Like many influential labor organizations, top environmental groups in Los Angeles can't decide between Eric Garcetti and Wendy Greuel in the mayoral primary election.

The L.A. League of Conservation Voters endorsed Garcetti and Greuel. The L.A. League of Conservation voters has made the maximum $1,300 donations to both candidates*.  Each of them has endorsed Environment California's proposal for the city to get more solar panels on homes. And both said they would work with Gov. Jerry Brown on a range of issues, such as reforming environmental regulations. That should make the Natural Resources Defense Council happy, though its nonprofit status prevents the group from officially weighing in.

One of the only groups to choose one over the other has been the Sierra Club. The group endorsed Eric Garcetti at the beginning of February, splitting with Greuel after a dozen years of supporting both politicians.

Michelle Kinman, a clean energy advocate at Environment California, said L.A.'s Department of Water and Power is in "transformative" decade. A third of the city's power must come from renewable sources by 2020, and Kinman's focus is to make rooftop solar a significant portion of that.
 
Less than 1 percent of L.A.'s electricity comes from sun right now, Kinman said.

"All eyes are on DWP," she said. "It can really have a great impact on how other utilities across the country determine their utility mix."

Garcetti and Greuel both agreed that L.A. should generate 20 percent of the city's peak summertime electricity needs by 2020 through installations of solar panels on homes, schools and businesses.

Greuel, notably, is being supported by the union representing most DWP workers and several business organizations. The union has spent millions on commercials advocating Angelenos to vote for Greuel.

Kinman said she hasn't had conversations with unions. But the Los Angeles Business Council is on board. The three other leading mayoral candidates haven't responded to requests to endorse the goal of 20 percent rooftop solar.

Up in Sacramento, the NRDC is focused on the governor's push to change parts of the California Environmental Quality Act that he says are an impediment to economic development. David Pettit, the NRDC's Southern California Air Program leader, said stakeholders have been meeting to find a solution amenable to everyone.

"We're both on offense and defense," he said. "There's some things we would like to change, too."

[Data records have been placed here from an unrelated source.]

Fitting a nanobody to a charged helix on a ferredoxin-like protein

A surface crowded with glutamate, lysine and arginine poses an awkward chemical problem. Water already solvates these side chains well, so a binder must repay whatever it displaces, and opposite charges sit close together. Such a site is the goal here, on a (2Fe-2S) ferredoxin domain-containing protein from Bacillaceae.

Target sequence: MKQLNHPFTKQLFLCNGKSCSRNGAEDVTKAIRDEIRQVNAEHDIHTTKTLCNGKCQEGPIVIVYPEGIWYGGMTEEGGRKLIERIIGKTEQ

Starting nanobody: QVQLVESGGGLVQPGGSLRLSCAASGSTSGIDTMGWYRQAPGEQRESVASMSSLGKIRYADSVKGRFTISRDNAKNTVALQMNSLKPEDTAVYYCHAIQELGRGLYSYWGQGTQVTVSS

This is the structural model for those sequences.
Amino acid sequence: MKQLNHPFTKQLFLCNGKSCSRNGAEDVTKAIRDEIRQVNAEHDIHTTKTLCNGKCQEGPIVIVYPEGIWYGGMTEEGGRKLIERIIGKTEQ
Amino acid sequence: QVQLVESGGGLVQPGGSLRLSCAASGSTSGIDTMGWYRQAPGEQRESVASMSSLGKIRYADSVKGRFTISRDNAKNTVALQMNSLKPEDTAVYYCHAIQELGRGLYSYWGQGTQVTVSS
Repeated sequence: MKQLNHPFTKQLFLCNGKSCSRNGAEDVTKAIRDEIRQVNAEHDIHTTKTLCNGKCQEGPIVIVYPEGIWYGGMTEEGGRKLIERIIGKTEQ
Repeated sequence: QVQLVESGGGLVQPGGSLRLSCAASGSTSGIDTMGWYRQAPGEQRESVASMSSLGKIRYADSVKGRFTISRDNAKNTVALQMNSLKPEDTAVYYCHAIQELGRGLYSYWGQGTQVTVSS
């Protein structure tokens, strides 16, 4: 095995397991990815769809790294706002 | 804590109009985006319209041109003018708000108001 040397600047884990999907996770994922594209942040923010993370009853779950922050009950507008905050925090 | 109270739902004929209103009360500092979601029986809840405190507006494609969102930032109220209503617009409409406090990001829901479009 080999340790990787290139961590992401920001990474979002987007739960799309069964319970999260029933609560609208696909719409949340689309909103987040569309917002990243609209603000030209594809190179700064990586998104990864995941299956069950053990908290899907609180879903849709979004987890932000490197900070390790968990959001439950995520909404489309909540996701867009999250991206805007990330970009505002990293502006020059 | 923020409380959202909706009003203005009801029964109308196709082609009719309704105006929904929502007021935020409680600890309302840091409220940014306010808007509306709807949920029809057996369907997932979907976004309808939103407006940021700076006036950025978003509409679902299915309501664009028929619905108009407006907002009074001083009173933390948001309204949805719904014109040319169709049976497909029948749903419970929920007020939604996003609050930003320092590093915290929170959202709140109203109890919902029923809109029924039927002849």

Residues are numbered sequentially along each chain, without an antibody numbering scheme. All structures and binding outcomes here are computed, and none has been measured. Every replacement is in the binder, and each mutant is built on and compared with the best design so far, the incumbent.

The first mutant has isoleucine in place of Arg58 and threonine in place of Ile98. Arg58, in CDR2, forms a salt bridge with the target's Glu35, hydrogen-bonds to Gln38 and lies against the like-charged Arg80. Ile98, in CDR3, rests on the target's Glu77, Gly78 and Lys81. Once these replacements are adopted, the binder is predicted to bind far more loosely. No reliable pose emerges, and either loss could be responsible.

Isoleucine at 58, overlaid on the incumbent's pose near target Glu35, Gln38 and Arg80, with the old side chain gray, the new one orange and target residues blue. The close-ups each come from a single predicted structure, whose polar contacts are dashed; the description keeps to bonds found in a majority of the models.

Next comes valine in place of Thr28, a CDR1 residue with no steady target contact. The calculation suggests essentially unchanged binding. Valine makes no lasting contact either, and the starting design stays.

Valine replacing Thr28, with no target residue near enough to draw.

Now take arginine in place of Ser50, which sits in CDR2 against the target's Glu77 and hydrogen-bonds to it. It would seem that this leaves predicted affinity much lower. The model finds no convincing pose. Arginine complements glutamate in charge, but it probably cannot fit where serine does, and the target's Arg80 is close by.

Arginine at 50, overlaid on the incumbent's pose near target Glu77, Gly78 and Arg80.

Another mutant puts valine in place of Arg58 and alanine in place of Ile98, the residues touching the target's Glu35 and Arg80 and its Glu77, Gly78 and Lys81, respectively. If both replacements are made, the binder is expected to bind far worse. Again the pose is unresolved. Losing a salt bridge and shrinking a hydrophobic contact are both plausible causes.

Among those changes groups like the NRDC want is ensuring that the affect of the environment on development projects is studied just as a project's affect on the environment is reviewed.

"If you wanted to build a home in the Santa Monica Mountains, you wouldn't have to look at the brush fire risk right now," Pettit said.

On the other side of the ball, the NRDC's trying to kill a legislative proposal that it says would exempt nearly project from CEQA.

"It would make it irrelevant," he said. "To people in L.A., where traffic is important, analysis of traffic and air pollution is threatened."

Garcetti and Greuel didn't directly answer questions about CEQA reform, though Garcetti said he "would work hand in glove with the governor looking at the long-term stability of the state."

*Clarification on Feb. 27: L.A. League of Conservation Voters, not the California League, made these donations.